▸ YOUR INSTRUCTIONS:
A line belongs in the answer if it contains "minibinder"; copy every such line from the entries below.

Records drawn from a dataset
= Beginning of Section =
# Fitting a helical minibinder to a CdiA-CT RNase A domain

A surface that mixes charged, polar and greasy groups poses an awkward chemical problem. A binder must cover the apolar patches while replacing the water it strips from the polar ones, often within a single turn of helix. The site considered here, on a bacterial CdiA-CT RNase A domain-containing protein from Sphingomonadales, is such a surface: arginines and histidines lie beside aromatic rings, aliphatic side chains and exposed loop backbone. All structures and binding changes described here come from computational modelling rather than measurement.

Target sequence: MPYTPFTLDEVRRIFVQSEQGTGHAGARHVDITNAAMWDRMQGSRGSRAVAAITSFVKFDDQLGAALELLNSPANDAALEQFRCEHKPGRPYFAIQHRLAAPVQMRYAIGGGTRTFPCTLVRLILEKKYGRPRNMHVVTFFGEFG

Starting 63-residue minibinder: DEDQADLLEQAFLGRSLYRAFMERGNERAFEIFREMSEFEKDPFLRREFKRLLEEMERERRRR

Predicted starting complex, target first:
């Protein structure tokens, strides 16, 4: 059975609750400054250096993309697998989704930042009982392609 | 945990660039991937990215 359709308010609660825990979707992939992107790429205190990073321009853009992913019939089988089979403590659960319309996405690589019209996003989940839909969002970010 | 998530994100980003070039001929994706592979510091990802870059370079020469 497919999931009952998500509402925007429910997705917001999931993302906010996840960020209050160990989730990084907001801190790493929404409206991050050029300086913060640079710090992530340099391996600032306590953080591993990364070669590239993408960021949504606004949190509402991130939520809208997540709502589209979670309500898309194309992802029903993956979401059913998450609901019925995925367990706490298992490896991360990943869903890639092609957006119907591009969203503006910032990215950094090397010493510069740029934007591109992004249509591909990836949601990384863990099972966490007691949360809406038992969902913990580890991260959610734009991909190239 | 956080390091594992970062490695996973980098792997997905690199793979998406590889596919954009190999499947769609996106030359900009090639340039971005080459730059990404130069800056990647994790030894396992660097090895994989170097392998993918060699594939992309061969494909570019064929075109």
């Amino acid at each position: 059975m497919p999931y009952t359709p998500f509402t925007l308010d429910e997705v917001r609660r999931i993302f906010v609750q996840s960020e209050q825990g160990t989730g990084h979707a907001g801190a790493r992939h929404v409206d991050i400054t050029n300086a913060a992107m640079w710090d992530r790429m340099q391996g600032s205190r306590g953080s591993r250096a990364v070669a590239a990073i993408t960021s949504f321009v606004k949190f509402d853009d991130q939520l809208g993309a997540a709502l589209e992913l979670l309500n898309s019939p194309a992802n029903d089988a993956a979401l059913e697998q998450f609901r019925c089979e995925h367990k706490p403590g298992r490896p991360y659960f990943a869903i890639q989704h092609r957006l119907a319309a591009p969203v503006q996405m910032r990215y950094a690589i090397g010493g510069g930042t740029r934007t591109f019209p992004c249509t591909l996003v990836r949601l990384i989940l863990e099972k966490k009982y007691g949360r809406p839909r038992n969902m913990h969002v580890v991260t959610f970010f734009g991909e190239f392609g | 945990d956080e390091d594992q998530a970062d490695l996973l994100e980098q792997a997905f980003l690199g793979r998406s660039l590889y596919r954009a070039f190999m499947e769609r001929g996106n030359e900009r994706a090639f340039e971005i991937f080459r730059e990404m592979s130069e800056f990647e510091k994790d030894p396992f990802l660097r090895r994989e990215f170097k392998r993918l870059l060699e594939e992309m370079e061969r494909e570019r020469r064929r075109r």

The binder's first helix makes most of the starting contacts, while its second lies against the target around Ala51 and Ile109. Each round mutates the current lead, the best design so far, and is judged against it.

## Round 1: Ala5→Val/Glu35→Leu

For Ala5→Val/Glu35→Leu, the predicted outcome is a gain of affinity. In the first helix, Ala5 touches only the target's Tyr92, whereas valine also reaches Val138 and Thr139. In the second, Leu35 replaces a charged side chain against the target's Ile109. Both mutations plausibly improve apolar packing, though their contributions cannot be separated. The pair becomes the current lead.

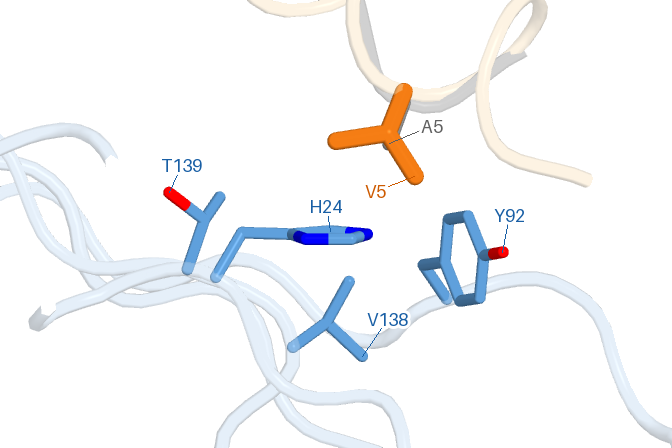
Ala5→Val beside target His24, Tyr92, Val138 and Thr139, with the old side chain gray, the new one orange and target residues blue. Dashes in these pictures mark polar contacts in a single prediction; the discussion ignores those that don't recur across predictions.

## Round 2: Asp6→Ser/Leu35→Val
= End of Section =
▸ ANSWER TO THE PROBLEM:
# Fitting a helical minibinder to a CdiA-CT RNase A domain
Starting 63-residue minibinder: DEDQADLLEQAFLGRSLYRAFMERGNERAFEIFREMSEFEKDPFLRREFKRLLEEMERERRRR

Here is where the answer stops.